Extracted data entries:
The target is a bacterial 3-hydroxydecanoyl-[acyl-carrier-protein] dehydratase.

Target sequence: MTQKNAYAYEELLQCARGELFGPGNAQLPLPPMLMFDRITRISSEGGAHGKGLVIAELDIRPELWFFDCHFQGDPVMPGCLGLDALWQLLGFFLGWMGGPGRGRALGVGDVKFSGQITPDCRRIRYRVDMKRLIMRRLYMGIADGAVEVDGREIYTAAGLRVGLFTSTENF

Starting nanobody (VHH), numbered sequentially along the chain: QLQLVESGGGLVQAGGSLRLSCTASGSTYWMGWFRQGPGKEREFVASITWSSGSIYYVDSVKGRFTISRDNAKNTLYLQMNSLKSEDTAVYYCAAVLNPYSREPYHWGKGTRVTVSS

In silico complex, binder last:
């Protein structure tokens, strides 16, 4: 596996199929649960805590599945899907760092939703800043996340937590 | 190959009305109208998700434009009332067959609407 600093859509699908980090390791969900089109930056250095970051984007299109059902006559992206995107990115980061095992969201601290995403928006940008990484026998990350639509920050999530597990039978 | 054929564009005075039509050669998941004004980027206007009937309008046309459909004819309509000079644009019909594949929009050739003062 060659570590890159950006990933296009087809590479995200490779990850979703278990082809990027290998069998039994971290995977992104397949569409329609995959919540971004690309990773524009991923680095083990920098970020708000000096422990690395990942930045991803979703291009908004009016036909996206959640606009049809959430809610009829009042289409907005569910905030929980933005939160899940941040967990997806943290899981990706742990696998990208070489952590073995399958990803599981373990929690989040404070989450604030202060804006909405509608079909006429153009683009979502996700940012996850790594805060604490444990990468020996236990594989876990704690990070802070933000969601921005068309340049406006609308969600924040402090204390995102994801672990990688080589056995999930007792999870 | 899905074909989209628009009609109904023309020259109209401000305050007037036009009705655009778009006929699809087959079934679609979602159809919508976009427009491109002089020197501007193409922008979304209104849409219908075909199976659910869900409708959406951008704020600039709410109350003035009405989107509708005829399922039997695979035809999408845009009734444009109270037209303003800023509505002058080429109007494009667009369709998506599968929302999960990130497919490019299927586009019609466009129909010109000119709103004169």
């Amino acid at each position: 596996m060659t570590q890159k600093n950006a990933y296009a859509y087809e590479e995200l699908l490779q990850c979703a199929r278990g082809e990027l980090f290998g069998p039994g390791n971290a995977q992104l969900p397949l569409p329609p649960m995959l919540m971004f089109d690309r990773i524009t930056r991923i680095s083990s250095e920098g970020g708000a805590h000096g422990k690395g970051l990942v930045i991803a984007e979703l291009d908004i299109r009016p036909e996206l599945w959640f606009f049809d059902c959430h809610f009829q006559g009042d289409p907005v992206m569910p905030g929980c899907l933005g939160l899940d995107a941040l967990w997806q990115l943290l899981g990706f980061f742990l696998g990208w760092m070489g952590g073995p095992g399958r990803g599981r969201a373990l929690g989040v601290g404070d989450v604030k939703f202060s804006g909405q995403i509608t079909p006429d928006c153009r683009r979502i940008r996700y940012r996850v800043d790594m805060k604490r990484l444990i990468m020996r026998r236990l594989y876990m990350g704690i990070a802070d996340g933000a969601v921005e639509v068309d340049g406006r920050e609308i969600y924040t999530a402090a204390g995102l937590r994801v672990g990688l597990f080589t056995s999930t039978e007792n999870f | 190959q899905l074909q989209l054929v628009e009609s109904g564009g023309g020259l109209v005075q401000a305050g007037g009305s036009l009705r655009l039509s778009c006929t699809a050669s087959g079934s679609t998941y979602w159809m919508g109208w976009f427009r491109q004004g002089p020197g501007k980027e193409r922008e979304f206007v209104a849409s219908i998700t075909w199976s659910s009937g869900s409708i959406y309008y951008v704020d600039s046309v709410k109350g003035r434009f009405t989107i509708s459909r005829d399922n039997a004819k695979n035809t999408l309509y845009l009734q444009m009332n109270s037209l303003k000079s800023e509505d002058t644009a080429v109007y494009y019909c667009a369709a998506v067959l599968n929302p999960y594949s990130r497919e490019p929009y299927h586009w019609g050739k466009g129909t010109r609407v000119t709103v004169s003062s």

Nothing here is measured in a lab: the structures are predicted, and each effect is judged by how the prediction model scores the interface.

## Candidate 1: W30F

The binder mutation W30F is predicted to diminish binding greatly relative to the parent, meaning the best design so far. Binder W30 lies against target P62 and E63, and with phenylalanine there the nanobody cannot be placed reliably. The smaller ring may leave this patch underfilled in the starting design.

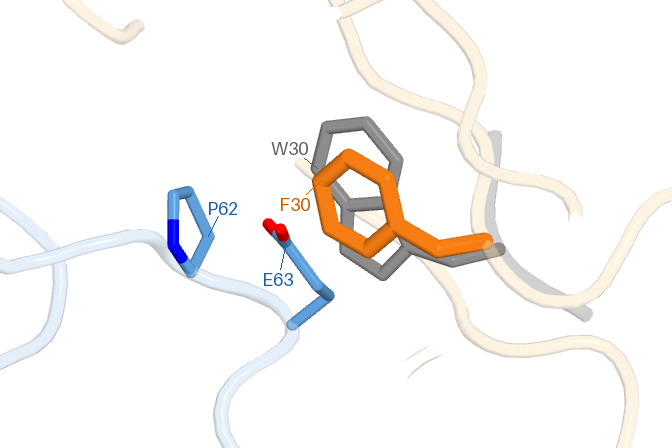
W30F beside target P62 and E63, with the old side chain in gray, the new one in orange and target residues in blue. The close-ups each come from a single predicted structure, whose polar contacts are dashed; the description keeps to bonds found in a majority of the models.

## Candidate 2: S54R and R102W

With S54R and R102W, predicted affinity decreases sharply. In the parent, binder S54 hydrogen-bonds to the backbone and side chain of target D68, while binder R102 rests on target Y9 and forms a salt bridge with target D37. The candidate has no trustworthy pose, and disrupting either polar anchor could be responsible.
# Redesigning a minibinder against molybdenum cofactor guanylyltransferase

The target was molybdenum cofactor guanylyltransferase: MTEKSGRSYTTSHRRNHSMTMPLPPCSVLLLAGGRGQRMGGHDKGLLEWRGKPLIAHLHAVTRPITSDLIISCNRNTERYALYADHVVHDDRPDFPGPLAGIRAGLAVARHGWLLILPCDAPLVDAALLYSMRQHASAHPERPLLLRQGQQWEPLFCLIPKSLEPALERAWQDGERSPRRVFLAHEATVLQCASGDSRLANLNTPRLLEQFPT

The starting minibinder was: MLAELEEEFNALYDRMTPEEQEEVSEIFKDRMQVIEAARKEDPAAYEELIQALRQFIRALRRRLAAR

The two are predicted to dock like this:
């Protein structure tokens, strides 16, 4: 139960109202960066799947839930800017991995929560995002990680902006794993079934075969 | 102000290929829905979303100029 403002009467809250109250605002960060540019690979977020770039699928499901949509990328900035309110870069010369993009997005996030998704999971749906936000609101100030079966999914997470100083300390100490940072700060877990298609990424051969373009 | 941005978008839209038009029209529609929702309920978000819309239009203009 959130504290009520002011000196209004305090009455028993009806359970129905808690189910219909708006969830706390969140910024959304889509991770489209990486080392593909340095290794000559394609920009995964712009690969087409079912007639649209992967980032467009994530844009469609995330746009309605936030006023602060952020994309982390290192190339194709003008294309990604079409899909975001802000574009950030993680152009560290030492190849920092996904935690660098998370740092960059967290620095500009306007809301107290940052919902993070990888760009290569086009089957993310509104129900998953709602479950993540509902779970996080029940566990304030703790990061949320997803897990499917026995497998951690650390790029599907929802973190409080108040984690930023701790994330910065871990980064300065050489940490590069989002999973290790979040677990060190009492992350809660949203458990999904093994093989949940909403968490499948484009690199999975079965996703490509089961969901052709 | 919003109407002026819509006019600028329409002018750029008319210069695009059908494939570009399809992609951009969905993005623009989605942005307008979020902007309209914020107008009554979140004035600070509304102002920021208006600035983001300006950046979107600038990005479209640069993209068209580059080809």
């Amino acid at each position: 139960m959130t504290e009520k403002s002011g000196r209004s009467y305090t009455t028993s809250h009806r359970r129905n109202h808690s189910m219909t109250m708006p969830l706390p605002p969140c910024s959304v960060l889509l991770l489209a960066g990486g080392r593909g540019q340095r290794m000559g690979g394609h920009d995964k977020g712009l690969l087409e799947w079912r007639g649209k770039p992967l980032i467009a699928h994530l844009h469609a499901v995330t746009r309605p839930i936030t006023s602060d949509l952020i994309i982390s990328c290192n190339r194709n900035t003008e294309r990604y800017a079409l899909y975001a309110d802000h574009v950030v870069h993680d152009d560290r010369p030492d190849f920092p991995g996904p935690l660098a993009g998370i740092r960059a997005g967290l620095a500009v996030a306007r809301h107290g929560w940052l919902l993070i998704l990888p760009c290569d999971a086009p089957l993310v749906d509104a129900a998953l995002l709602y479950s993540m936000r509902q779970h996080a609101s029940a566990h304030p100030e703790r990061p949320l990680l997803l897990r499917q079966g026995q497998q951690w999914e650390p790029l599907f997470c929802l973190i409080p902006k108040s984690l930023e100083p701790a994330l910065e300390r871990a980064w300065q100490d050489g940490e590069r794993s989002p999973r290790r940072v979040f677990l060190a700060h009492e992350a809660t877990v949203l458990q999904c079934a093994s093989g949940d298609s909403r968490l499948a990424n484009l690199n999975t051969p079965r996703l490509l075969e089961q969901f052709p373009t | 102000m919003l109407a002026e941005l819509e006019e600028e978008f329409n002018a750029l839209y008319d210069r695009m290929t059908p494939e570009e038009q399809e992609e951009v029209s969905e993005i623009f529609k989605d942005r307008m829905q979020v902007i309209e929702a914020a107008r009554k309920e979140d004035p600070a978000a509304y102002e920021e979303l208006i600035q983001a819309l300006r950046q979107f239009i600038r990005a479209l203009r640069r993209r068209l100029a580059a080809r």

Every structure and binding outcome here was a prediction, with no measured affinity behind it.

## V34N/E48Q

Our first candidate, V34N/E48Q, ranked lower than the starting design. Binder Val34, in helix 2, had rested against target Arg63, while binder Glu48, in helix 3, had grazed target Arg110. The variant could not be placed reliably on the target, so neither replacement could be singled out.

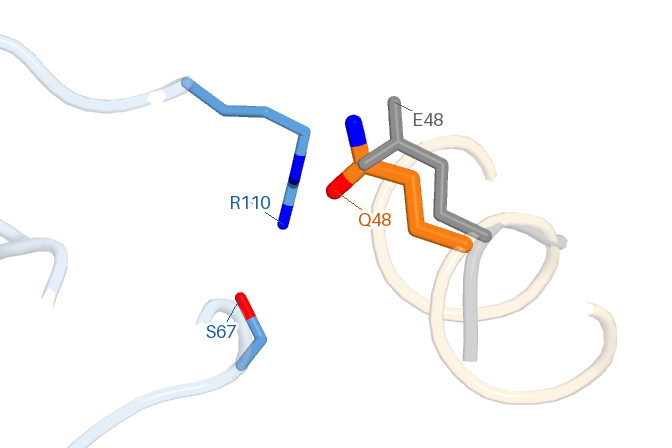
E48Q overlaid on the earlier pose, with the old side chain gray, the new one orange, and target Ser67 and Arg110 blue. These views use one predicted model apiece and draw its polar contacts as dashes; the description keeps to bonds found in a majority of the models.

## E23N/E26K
---
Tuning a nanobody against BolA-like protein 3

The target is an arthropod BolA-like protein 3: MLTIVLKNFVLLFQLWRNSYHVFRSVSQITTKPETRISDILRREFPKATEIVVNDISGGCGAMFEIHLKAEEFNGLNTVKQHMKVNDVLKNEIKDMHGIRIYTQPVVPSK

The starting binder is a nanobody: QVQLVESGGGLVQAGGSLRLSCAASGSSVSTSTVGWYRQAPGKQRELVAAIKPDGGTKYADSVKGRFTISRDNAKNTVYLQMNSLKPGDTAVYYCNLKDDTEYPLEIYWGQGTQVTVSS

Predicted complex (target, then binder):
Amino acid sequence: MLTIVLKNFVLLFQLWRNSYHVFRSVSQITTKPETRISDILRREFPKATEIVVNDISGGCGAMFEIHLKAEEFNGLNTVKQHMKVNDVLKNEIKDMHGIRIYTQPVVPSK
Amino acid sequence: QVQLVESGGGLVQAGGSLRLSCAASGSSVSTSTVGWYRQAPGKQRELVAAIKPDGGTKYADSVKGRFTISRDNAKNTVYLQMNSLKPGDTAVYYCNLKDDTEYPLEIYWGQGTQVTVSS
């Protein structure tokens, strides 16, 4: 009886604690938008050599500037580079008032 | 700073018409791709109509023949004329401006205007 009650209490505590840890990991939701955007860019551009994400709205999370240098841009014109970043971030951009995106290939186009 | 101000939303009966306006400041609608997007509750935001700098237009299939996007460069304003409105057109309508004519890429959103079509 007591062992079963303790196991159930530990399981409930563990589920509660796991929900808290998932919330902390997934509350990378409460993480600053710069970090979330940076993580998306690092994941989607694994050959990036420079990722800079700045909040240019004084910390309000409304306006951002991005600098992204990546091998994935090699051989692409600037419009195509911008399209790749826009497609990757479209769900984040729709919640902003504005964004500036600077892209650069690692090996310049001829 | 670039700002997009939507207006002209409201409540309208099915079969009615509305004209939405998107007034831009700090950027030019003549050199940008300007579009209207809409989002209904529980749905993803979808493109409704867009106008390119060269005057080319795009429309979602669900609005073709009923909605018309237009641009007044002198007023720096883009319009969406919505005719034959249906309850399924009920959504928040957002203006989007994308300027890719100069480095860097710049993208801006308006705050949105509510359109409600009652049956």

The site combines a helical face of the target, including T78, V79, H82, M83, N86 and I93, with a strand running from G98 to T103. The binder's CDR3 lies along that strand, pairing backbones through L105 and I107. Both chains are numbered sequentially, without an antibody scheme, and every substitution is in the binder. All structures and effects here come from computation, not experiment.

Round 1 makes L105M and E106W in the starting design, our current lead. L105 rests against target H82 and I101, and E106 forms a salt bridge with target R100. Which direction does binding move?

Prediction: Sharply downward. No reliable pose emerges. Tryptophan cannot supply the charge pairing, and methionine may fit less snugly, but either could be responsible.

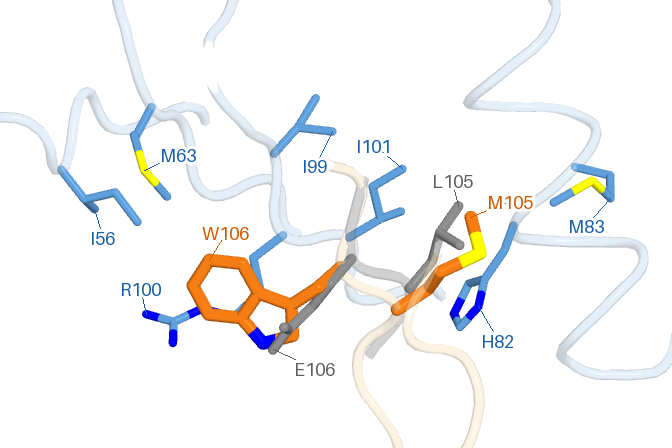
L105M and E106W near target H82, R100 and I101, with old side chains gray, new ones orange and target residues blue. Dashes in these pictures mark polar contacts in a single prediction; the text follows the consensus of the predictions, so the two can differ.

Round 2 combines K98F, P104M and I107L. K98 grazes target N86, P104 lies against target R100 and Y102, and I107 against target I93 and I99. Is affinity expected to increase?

Exercise:
Determine how many lines of the records contain the word "minibinder". Reply with the number by itself.

Exercise output:
2